Glioma is a tumor that originates from brain neuroglial cells and is the most common primary intracranial tumor. Among them, glioblastoma is the most invasive tumor in the central nervous system (CNS), accounting for the majority (58.4%) of gliomas, with a median overall survival as low as 12-15 months. In the 2021 fifth edition of the World Health Organization (WHO) classification of central nervous system tumors, gliomas are divided into five groups based on histological and molecular pathological characteristics: adult-type diffuse glioma, pediatric-type diffuse low-grade glioma, pediatric-type diffuse high-grade glioma, localized astrocytic tumors, and ependymal tumors. With the advancement of pathology and improvement in pathological testing techniques, particularly the development of next-generation sequencing and epigenetic profiling, the genetic background and mechanisms of glioma occurrence and development are gradually becoming clear.
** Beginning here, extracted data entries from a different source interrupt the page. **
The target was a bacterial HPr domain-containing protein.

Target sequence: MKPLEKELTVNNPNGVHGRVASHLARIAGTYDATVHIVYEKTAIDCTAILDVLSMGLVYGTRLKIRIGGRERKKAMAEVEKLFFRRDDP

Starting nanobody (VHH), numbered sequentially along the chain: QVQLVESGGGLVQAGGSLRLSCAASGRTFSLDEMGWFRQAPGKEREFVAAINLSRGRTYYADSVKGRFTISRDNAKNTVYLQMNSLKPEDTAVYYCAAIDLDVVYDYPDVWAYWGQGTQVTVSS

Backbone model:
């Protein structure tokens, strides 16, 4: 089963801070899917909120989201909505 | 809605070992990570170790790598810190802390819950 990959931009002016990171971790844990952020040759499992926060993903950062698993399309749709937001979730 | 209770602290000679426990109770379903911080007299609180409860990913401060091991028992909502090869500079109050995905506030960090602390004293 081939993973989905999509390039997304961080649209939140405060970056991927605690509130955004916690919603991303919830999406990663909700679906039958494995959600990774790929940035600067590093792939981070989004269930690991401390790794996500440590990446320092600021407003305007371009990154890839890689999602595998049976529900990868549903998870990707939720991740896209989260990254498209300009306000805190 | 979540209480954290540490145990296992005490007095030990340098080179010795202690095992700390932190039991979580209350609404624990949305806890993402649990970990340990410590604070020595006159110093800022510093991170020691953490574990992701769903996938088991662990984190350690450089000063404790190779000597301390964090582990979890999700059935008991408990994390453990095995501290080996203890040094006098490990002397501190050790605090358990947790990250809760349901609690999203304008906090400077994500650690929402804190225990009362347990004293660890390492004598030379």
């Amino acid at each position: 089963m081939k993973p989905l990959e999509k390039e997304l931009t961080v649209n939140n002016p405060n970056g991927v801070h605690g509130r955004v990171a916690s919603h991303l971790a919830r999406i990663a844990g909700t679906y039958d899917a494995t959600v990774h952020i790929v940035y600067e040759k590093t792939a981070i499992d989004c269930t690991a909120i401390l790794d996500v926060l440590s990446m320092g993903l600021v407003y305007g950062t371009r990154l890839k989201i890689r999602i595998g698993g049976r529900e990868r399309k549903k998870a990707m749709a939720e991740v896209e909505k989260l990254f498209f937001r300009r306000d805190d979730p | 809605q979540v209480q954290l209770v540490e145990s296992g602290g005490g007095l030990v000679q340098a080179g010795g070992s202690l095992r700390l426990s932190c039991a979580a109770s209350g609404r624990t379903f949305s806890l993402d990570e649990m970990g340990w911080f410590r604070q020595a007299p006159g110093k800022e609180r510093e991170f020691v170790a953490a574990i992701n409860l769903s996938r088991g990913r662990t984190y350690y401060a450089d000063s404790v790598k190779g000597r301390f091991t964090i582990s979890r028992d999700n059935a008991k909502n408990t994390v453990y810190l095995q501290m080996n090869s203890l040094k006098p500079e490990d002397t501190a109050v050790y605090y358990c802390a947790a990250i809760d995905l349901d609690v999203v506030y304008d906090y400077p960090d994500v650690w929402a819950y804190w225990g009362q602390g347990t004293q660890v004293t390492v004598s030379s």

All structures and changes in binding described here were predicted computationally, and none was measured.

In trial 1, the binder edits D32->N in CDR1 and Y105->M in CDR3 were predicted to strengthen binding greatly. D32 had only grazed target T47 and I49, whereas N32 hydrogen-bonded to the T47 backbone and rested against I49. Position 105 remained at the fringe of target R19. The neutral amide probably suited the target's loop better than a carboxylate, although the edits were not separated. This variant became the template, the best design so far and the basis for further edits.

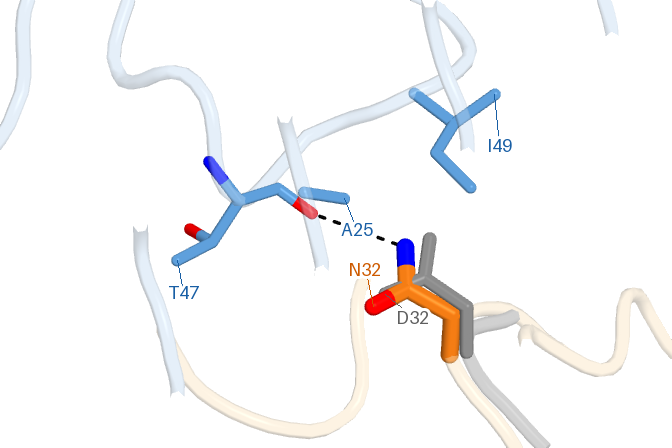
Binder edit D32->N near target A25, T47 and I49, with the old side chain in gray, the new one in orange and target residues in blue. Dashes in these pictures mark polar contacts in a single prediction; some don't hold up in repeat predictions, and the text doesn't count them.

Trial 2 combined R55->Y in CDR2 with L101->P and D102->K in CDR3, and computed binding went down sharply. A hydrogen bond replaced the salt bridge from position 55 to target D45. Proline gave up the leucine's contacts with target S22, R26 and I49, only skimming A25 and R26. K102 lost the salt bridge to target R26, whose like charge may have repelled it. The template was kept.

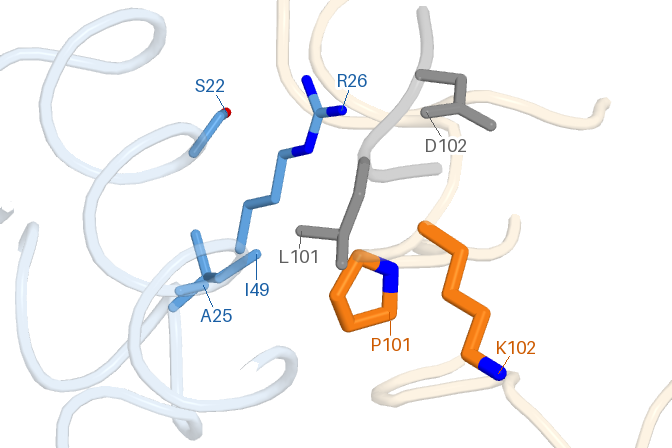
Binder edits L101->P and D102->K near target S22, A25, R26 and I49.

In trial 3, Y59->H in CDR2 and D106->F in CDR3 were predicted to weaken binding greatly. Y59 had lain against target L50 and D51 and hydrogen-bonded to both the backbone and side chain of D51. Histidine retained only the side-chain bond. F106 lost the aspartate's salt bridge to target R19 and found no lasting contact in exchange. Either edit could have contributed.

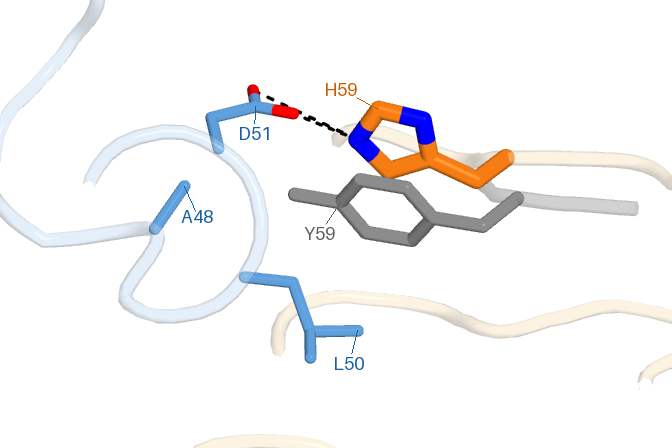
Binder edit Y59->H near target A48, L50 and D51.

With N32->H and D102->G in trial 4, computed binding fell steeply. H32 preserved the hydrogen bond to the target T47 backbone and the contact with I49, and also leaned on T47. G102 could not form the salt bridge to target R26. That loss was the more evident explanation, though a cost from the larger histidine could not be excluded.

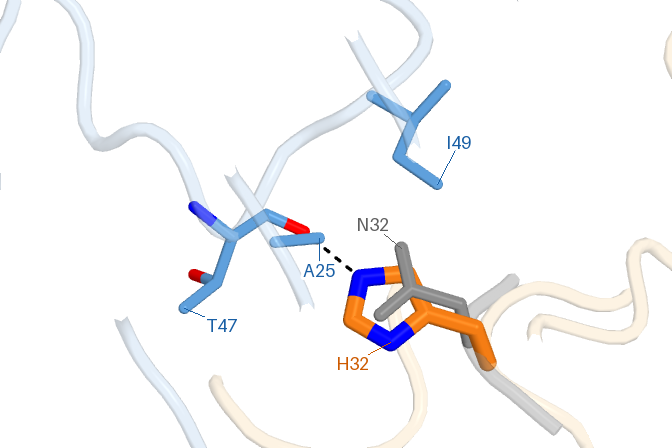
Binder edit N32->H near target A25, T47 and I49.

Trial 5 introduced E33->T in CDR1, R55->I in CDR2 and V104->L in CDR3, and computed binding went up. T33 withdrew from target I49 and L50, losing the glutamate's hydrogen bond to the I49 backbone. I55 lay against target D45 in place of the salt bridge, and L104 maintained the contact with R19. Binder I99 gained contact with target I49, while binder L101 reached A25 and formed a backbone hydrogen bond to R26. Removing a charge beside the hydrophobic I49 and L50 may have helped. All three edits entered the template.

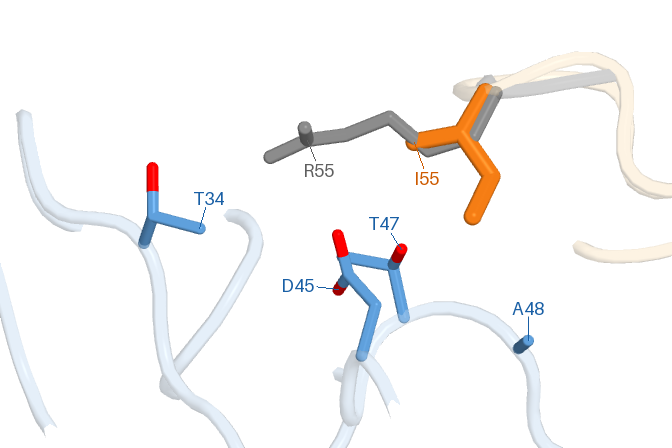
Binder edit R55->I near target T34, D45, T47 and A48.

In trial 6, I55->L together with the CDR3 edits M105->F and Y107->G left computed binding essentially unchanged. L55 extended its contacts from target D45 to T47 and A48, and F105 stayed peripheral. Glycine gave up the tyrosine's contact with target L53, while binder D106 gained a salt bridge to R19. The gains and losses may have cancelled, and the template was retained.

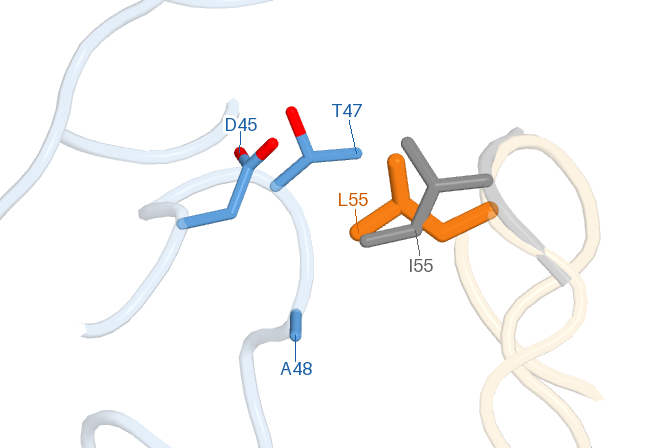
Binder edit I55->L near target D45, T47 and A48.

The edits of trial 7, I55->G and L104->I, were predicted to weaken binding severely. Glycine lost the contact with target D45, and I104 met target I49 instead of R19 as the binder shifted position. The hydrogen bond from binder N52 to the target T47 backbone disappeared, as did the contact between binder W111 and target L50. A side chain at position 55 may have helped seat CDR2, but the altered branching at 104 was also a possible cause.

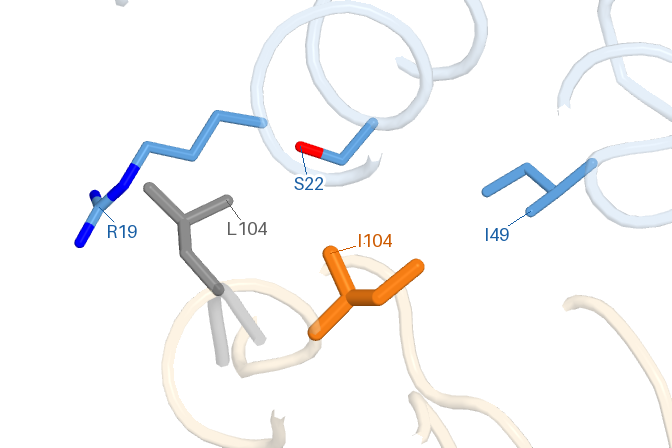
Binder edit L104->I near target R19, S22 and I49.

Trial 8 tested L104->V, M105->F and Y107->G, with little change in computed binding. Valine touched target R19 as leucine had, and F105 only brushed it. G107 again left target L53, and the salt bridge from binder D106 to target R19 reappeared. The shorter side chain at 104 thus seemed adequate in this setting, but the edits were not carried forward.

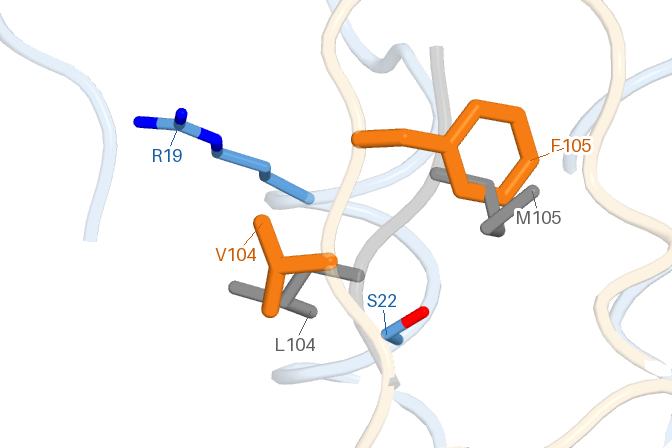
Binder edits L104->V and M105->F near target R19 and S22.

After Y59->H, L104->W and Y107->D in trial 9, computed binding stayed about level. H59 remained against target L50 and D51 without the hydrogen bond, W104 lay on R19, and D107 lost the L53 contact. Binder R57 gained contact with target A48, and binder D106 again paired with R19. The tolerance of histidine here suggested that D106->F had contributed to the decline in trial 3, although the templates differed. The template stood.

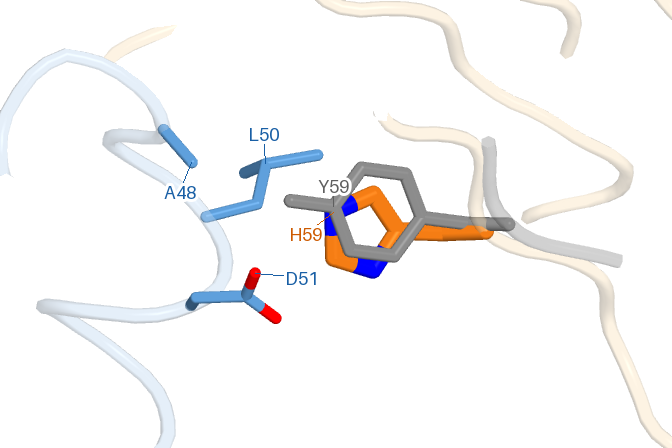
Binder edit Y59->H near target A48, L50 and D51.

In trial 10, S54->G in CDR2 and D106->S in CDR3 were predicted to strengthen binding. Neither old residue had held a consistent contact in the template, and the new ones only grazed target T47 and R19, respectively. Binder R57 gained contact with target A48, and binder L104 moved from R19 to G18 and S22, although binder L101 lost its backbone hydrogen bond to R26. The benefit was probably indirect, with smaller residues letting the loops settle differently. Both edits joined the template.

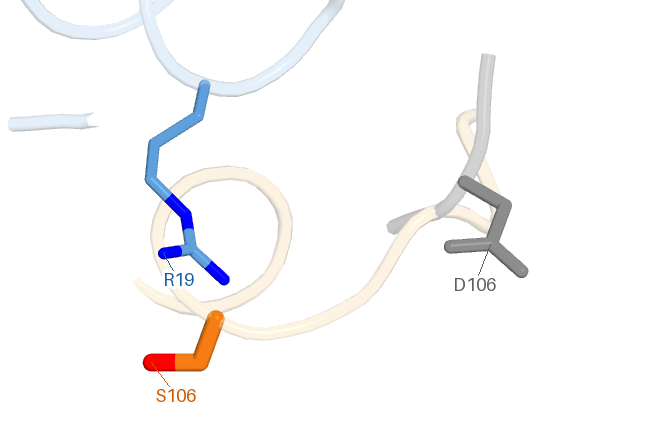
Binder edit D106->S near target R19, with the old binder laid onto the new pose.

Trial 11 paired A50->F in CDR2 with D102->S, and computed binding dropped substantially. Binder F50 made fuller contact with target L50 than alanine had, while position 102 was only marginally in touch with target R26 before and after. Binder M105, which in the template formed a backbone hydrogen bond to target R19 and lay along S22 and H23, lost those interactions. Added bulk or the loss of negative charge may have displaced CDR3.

An increasing number of molecular biomarkers have been shown to play important roles in the classification, subtyping, grading, prognosis, and treatment of glioma.
DETECTION SIGNIFICANCE
1. Assisting in subtyping: The diagnosis of glioma requires obtaining tumor specimens through surgical resection or biopsy for histological and molecular pathological examinations to determine the pathological grade and molecular subtype. Currently, major molecular pathological markers include IDH1/2, 1p/19q co-deletion, TERT, H3F3A, BRAF , and others.
2. Prognostic assessment: Different molecular subtypes and markers can have different prognostic characteristics.